Зашла речь о ферме, разговор у них сам собой наладился. Он, соскучившись по работе, по Маше, говорил с увлечением, вовсе не думал о том, что ему предстоит дорога и что, вероятно, овраги бурлят и нелегко будет пробраться в Малиновку. Он просидел бы весь день, если бы дежурная сестра не предупредила, что гостям пора покинуть больных.

В автобусе он никого не видел и не слышал — думал, и странно, там, в Малиновке, была Соня, предстояла с ней встреча, а он спрашивал себя: почему Миленкин муж Маши, а не он, Никандров? Было жалко себя и обидно, что не разглядел как-то Машу, а ведь тогда, в дождь, под кленами, могло все начаться. Но он как незрячий и бессердечный человек грубо отослал ее домой, хотел показать себя выдержанным, строгим начальником.

Как бы ни относилась к нему Маша, он все сделает для нее, пусть не заслужит ее расположения, но как-то искупит вину перед ней.

Автобус слегка покачивало. В висок сильно припекало солнце.
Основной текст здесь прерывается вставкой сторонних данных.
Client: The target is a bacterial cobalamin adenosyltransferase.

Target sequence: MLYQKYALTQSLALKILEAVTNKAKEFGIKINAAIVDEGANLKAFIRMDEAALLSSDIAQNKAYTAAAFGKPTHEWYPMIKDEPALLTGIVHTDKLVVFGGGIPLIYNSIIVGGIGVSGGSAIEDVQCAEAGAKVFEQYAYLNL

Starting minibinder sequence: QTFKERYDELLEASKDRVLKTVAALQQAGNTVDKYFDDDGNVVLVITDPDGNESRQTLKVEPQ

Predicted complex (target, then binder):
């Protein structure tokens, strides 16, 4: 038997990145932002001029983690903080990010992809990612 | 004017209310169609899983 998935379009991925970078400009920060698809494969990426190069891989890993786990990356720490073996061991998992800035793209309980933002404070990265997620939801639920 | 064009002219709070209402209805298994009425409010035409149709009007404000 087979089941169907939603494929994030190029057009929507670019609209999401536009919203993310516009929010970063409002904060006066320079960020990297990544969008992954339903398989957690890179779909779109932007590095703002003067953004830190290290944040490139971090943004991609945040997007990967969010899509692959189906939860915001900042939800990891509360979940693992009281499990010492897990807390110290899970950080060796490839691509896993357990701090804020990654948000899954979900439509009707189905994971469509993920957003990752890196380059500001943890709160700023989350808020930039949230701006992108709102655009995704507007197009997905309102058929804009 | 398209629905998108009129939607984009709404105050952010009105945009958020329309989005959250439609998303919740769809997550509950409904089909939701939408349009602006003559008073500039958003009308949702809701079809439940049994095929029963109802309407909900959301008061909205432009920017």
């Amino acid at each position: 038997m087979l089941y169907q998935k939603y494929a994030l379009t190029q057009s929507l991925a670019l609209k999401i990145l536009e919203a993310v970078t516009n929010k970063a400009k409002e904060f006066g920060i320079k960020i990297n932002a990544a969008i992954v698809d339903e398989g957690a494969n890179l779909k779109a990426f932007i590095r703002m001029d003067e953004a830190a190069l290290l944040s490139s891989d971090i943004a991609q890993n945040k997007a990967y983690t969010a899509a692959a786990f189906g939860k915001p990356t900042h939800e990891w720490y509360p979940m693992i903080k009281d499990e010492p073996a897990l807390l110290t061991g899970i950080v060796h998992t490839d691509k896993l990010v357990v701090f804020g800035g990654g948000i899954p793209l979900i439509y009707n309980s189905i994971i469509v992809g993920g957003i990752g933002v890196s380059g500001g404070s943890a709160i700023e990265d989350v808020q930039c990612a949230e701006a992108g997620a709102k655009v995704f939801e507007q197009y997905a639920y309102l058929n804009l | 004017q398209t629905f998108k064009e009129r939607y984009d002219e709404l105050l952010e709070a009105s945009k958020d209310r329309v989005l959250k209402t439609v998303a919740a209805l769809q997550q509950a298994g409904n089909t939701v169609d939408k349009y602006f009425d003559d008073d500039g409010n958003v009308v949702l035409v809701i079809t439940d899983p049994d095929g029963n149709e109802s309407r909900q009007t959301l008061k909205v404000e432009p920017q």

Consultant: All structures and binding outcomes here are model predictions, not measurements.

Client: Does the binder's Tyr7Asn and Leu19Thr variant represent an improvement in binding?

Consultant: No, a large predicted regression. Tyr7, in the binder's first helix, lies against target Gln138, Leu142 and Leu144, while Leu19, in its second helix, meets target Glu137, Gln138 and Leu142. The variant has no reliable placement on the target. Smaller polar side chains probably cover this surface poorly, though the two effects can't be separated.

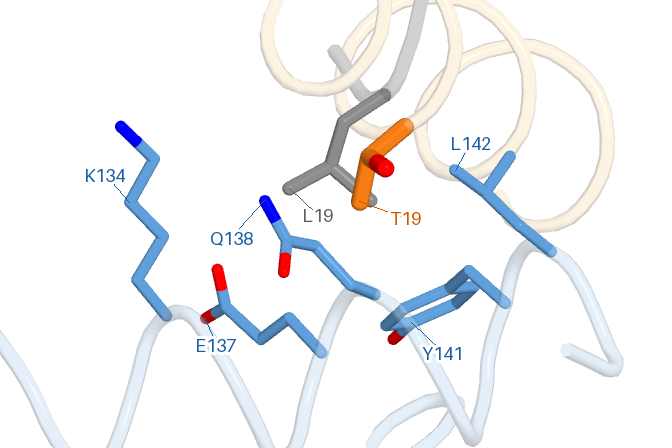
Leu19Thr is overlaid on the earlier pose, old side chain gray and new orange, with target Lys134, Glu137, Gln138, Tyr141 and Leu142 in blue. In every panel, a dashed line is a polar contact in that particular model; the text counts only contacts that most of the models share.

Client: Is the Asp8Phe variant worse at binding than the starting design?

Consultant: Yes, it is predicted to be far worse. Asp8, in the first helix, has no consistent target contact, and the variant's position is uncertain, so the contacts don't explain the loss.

На Урочной он зашел к товарищу, с которым вместе служил в армии, попросил охотничьи сапоги.

— Пройдешь ли: по низинам сильно разлилось, — усомнился тот.

— Плыть, да надо быть.

В лесу снег не сошел. Дорога, плотно сбитая в пору торопливой езды перед ростепелью, пока не рухнула, но местами на ней проступала вода, а на полянах совсем разбухала в большие лужи. Никандров щупал палкой землю и если под водой попадался наст, то был уверен, что идет по дороге, — ноги от снеговой воды стыли, а под шапкой было жарко.

И снова наезженная дорога, и снова по обе стороны черные, корявые, порой изуродованные деревья, но, несмотря на их обнаженность, было хорошо. Лес оживляли многочисленные птички, справлявшие свои весенние хлопоты.
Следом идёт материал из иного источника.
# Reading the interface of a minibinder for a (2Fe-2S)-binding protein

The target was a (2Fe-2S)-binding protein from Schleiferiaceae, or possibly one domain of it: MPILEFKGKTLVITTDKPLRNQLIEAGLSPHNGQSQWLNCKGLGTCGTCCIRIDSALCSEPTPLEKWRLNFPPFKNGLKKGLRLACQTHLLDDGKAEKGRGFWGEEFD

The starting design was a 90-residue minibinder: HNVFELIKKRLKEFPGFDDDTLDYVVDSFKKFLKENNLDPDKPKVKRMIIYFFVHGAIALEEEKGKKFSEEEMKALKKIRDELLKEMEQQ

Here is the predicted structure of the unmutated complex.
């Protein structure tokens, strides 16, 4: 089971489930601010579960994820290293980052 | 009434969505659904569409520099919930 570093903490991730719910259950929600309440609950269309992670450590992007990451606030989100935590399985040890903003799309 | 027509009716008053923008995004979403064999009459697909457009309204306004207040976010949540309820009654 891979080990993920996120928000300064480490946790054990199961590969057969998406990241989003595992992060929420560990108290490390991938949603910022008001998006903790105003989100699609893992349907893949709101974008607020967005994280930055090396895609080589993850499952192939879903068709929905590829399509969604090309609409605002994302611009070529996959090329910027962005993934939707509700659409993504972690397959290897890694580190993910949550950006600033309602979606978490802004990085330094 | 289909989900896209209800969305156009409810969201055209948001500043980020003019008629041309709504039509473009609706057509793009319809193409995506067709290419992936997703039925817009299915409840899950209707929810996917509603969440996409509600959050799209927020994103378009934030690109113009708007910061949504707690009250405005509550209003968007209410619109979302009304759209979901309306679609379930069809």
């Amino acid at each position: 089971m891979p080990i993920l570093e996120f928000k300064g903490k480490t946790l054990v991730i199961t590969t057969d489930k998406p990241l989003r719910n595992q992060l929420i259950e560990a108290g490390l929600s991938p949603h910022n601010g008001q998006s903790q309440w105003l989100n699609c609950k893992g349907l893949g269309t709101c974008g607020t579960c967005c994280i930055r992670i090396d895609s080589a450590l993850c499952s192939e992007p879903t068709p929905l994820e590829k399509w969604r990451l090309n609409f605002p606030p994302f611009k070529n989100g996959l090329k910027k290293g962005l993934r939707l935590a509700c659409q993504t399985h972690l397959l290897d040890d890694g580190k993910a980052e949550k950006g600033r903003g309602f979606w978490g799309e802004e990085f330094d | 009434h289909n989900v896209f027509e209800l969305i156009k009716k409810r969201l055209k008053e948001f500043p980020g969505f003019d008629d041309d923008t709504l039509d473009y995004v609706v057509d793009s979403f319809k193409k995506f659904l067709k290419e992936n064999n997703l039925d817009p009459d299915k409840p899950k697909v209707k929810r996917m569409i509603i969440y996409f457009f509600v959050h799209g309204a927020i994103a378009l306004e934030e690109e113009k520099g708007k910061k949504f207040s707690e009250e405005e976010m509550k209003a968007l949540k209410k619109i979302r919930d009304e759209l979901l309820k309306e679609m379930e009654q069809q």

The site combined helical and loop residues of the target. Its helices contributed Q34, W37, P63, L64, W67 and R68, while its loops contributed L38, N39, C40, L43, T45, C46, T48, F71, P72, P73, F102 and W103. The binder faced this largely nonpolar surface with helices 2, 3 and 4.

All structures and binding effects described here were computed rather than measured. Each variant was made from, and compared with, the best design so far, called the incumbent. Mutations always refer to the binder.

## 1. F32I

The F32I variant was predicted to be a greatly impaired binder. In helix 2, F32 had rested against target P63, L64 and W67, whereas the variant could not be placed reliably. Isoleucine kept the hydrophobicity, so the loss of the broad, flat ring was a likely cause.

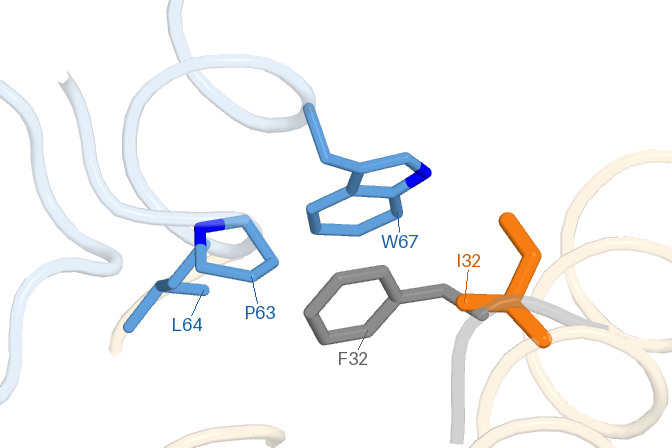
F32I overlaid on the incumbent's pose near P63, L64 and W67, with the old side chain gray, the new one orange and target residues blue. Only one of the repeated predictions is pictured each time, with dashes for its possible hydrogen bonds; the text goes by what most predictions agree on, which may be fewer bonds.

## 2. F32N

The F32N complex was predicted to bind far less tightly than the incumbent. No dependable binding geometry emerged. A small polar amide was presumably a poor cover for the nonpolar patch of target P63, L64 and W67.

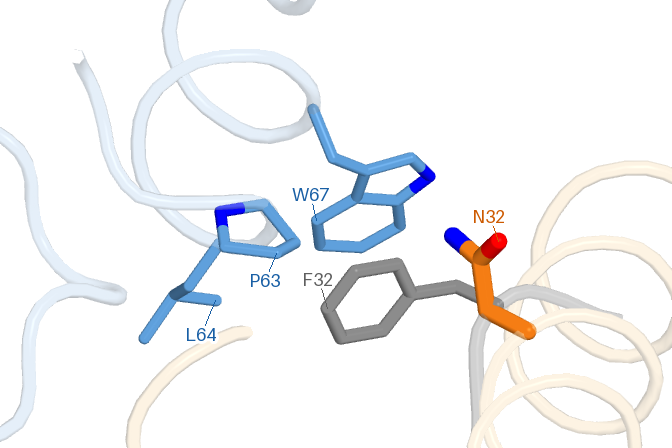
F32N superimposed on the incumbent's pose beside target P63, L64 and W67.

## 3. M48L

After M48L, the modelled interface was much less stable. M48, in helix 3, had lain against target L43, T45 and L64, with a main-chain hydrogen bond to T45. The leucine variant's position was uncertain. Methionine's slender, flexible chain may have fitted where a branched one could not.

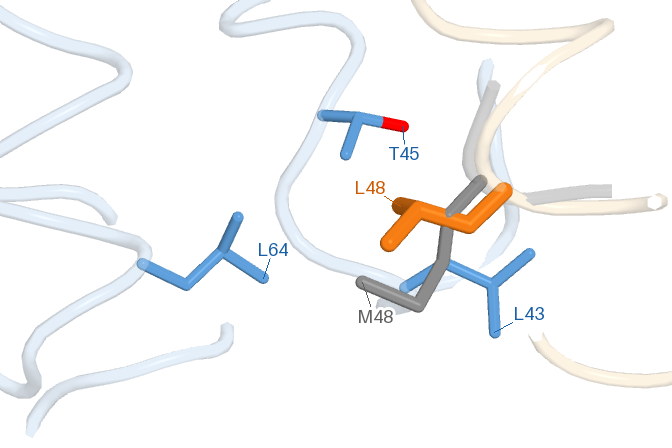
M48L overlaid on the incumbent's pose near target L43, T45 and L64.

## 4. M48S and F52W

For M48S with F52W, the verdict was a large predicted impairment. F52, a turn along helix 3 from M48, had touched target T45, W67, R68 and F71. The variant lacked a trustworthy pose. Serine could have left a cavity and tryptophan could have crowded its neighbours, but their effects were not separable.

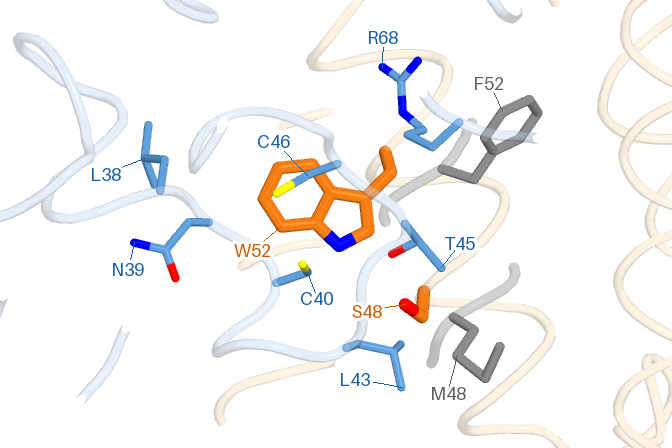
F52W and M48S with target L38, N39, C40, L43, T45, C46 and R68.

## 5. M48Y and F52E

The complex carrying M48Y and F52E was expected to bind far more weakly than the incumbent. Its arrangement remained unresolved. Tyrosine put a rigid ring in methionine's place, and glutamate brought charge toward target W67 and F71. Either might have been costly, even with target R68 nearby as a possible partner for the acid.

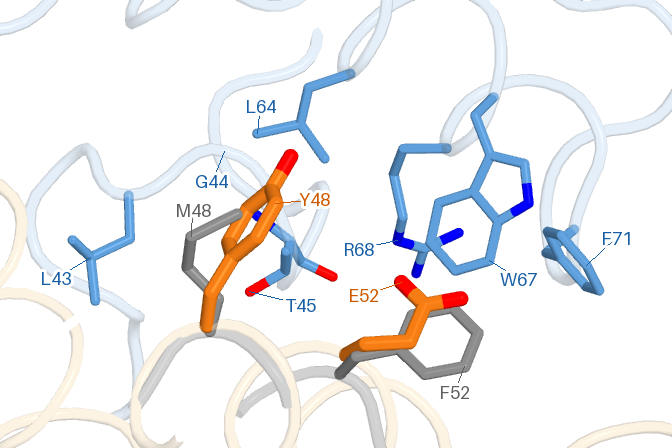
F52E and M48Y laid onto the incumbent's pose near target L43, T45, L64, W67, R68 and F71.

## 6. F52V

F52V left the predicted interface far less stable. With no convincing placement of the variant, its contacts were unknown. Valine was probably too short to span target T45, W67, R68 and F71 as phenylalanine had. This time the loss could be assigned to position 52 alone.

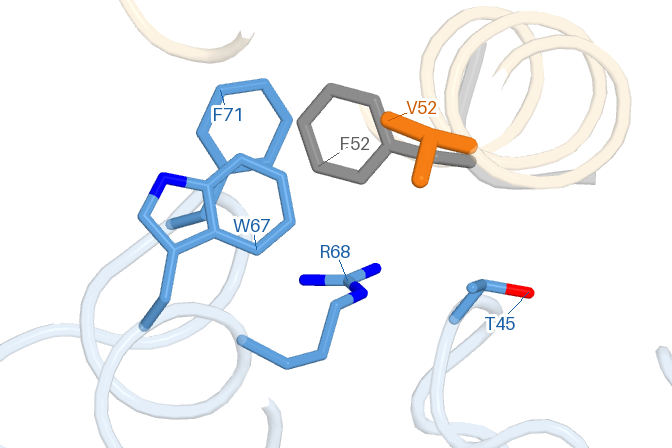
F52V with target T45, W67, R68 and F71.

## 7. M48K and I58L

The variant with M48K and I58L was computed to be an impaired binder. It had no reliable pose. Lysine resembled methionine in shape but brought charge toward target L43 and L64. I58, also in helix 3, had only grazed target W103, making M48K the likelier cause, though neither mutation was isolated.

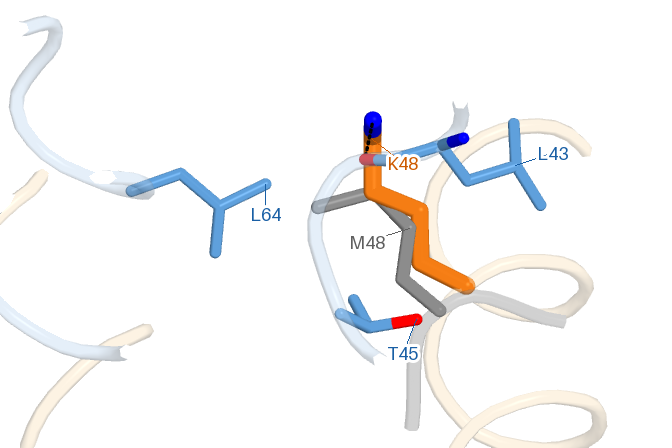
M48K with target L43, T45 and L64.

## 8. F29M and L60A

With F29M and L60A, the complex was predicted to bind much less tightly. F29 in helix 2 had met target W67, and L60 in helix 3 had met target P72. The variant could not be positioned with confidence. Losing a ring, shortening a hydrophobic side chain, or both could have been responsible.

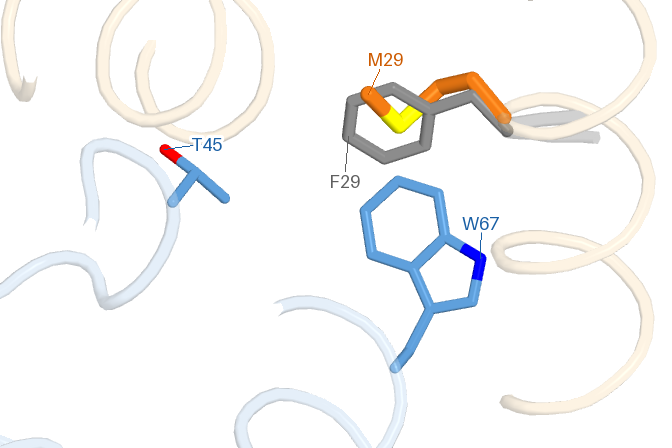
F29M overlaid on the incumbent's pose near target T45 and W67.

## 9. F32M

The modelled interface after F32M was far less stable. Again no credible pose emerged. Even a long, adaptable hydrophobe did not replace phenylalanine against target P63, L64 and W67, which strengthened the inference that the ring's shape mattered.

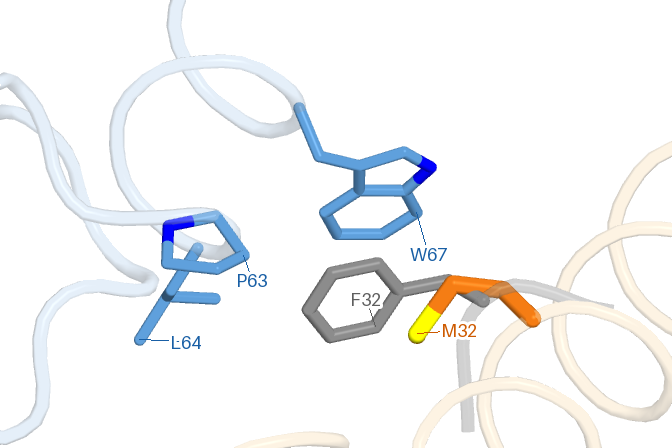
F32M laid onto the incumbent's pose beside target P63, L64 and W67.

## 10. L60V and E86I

Выбравшись из леса, Никандров остановился. Вправо, где лежали мелкие озерки и был кочарник, где зимой добывали торф, разлилось чуть ли не до самого Нагорного светлое море. Там, где сияло солнце, вода трепетала, переливаясь расплавленным серебром, беспрестанно вспыхивали мириады водяных бликов.

Можно было взять левее озера, но через овраг, должно быть, перед половодьем разобрали мост. Никандров двинулся опушкой, пытаясь выйти на плотину Барского пруда, и хотя давал большой крюк, но иного пути не было.

Лес делал зигзаги, он то приближался, то удалялся от оврага, чем он ближе подходил, тем мельче становился, а у самого оврага рос кустарник: обычная смесь коряжистого орешника с серой крушиной и темноствольной черемухой. Ближе к оврагу снег был тонкий, чем тоньше снег, тем говорливей под ногами; в орешнике снега не было совсем, из-под прошлогодних листьев глядели желтые зрачки гусиного лука.

Пока лес не оделся, навстречу солнцу спешили первые цветы — желтые. Вместе с гусиным луком засияют безлистые цветы мать-и-мачехи, а за ними на опушках поднимутся сладкие баранчики, первоцветы, появятся лютики и купальница, светлые лужи низинных лугов усеет желтыми блестящими чашечками калужница, а взгорье луга вышьет маленькими золотистыми солнцами одуванчик; позднее лес и луг, окраины поля заполнят лиловые, синие, розовые, красные цветы, и, конечно же, будет преобладать белый цвет, куртины черемухи поднимут белые столбики-свечечки, а калина раскинет душистые кремовые тарелочки — будто по кайме оврагов молоко пролили…

Никандров рассуждал по-крестьянски. Если будет стоять такое тепло, через день-два снег тронется из леса водой. И хорошо, что его, Никандрова, выхлопотали, а то позднее он не прошел бы ни лесом, ни здесь, несмотря на высокие охотничьи сапоги.